_EXERCISE OBJECTIVE_
Beginning with the line where "## Variant 1: V24→F/L27→E/S36→K" occurs, set down each line of the records through the final one, exactly and without additions.

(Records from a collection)
=======

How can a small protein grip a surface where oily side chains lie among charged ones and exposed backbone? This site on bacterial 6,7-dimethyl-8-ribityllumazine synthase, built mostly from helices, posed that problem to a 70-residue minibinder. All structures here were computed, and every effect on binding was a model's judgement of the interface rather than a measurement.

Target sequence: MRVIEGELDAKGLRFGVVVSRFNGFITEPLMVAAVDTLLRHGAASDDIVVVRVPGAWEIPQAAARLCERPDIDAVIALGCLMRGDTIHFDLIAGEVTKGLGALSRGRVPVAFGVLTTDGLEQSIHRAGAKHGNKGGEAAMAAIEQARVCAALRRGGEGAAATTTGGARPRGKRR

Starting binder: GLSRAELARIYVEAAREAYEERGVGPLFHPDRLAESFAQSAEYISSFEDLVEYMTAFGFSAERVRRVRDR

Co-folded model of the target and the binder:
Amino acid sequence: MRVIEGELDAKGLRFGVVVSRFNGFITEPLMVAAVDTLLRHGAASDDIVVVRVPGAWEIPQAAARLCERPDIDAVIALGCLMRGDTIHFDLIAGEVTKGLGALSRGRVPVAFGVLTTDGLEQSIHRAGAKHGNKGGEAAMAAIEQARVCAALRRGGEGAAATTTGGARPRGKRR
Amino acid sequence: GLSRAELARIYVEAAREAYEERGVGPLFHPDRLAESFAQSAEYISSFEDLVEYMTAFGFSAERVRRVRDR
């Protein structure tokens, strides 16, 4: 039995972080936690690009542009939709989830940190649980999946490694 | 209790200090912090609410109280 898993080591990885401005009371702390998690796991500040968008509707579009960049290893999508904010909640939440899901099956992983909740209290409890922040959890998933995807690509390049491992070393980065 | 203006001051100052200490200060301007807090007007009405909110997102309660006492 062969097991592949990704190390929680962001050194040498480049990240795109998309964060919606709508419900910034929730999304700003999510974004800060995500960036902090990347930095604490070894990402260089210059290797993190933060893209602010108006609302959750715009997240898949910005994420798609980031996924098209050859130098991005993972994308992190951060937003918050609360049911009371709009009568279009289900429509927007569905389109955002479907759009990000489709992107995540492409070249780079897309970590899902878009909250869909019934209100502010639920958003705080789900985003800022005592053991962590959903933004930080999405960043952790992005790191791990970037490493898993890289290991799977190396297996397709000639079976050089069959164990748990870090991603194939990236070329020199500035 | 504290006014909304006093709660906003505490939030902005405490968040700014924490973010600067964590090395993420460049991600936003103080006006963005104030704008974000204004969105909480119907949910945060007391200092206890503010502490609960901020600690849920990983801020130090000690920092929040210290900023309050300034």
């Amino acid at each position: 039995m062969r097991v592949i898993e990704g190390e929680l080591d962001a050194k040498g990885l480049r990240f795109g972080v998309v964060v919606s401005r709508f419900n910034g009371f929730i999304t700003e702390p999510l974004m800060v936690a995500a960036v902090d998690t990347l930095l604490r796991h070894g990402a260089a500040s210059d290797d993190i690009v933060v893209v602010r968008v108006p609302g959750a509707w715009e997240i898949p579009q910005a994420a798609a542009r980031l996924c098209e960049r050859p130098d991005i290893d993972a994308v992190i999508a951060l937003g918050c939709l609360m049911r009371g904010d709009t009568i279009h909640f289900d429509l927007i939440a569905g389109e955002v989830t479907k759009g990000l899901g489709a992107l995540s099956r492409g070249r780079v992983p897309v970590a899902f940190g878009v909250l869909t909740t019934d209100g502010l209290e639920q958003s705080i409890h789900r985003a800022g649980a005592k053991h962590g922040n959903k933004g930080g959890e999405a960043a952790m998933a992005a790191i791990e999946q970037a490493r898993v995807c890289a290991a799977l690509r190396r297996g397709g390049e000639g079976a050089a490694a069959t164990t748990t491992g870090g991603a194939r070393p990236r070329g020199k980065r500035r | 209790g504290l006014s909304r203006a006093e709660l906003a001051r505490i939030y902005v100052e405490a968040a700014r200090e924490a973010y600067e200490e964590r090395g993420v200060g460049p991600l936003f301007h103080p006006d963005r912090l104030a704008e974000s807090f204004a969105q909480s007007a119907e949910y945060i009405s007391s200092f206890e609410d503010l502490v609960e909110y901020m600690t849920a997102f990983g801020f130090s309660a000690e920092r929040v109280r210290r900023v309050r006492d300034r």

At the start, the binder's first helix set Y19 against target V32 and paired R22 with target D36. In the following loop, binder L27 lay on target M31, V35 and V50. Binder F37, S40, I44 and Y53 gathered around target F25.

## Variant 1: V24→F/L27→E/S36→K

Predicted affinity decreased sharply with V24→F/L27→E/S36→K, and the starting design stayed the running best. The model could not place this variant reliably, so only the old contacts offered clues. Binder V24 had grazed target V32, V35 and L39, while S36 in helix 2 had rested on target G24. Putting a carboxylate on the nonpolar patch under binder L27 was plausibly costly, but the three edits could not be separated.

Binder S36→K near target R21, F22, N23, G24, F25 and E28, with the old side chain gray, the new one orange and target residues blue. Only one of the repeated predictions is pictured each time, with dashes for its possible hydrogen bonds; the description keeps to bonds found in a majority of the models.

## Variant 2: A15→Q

=======

_RESPONSE_
## Variant 1: V24→F/L27→E/S36→K

Predicted affinity decreased sharply with V24→F/L27→E/S36→K, and the starting design stayed the running best. The model could not place this variant reliably, so only the old contacts offered clues. Binder V24 had grazed target V32, V35 and L39, while S36 in helix 2 had rested on target G24. Putting a carboxylate on the nonpolar patch under binder L27 was plausibly costly, but the three edits could not be separated.

Binder S36→K near target R21, F22, N23, G24, F25 and E28, with the old side chain gray, the new one orange and target residues blue. Only one of the repeated predictions is pictured each time, with dashes for its possible hydrogen bonds; the description keeps to bonds found in a majority of the models.

## Variant 2: A15→Q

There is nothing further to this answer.